C' est comme dépecer le cadavre d' un chat pourrissant pour être en face de l' odeur de la mort, en communion d' un frère mort de ce monde d' indifférence, puis retourner la vase de l' étang pour sentir quel fut sa dernière onction sur terre ...
Frémissement d' ailes blessées à toi, Hombre ... Blessées mais bien présentes ...
Chère Kaïkan, la "moindre des choses" n'est pas évidente pour tout le monde. Loin de là.
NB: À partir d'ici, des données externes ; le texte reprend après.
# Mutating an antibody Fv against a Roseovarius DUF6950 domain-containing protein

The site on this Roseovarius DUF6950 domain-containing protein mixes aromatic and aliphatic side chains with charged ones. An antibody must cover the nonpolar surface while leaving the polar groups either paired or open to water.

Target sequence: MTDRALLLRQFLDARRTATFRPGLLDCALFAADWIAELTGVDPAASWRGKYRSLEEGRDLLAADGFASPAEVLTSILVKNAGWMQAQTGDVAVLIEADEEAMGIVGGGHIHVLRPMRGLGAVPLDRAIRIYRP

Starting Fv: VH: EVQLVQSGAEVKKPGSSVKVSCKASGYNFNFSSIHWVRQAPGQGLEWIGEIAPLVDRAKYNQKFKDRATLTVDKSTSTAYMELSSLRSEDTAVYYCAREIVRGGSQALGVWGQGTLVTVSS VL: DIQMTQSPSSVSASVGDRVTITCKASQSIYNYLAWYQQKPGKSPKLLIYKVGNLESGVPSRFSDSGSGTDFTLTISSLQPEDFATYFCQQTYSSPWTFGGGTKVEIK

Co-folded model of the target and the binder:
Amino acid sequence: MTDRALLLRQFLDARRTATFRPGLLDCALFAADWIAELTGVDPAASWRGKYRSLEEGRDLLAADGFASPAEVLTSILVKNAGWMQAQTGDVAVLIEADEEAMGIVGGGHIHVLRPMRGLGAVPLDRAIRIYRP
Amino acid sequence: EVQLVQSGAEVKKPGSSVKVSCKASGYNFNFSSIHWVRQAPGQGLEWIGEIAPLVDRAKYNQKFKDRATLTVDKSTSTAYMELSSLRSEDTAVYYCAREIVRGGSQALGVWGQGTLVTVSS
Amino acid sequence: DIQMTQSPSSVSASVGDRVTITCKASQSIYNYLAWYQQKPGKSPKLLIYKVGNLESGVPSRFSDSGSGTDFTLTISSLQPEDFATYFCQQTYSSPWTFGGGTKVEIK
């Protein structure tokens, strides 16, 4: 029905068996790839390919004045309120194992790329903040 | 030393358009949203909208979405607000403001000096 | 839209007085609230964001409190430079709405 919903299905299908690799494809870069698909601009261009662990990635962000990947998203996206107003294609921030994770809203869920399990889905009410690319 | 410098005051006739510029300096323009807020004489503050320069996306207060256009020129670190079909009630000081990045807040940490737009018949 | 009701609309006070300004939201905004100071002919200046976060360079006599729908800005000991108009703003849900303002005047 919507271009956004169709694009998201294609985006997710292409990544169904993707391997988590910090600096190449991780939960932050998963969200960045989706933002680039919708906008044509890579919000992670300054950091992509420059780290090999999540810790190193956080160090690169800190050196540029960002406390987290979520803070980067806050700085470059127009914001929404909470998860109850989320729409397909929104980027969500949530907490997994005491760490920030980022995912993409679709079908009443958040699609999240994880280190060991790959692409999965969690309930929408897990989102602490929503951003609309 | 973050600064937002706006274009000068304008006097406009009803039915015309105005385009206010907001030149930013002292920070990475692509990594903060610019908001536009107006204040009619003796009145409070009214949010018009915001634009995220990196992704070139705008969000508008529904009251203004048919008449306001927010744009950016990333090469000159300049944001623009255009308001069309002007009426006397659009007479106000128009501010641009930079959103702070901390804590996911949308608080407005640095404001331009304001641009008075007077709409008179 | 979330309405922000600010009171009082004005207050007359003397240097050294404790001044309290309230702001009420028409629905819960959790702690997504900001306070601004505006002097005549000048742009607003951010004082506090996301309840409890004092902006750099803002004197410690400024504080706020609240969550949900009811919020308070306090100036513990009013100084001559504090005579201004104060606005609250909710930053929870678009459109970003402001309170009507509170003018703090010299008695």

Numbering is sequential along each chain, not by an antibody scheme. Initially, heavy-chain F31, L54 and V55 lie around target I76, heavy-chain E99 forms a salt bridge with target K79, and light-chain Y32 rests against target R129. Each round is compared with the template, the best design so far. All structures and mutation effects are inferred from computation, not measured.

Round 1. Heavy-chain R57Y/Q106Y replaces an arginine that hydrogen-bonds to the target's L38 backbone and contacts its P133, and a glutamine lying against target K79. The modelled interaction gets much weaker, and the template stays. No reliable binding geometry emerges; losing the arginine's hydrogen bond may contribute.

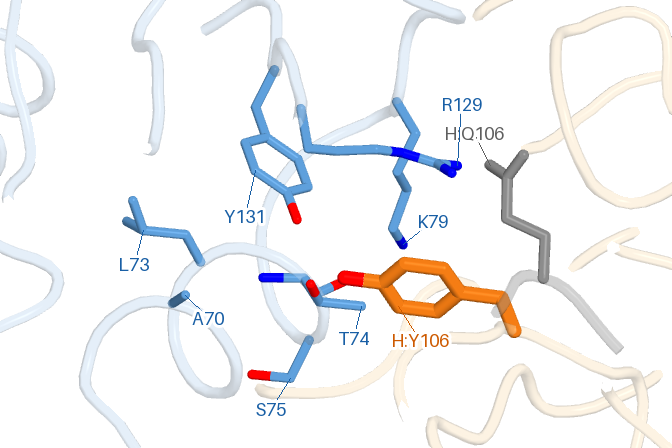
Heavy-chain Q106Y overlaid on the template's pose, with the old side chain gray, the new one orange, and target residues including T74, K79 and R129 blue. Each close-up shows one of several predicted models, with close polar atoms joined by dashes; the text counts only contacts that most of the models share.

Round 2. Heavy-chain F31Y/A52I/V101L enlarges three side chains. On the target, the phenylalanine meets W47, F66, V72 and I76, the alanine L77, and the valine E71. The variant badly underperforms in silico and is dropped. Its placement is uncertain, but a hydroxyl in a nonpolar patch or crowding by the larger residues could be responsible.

Et c'est justement pour cela que j'ai écrit ce texte, pour qu'on comprenne que les yeux, ça sert à voir et surtout à regarder !
Le problème, c'est que dès que certains mots commencent à flotter dans l'air vicié, les fenêtres se ferment, non pour éviter l'air vicié, auquel on s'habitue, mais les mots qui dénoncent la pollution de l'air.
On écrabouille des libellules à longueur de temps. Physiquement et moralement. Dès le berceau, on leur cautérise les germes d'ailes. Pour s'assurer que "ça" ne poussera jamais. Elles sont tellement dangereuses pour la marche crapuleuse du monde...
Ce qui me déchire, c'est que les braves gens sont complices, par pré-formatage de leur moralité, de leur propre mutilation.
Enfin, même s'ils doivent errer dans le désert, mes mots auront été écrits et demain, je peux finir tranquille sous les pneus d'un autobus. Maigre consolation. Avec celle aussi de savoir que toi, moi, d'autres, ne sommes pas tout à fait seuls. Peut-être trop fatigués, trop écoeurés par l'inertie de la masse molle, pour tricoter entre nous autre chose que des liens courtois. Quand ils existent.
Merci, Kaïkan, d'être venue tenir compagnie à ma libellule et à son admirateur.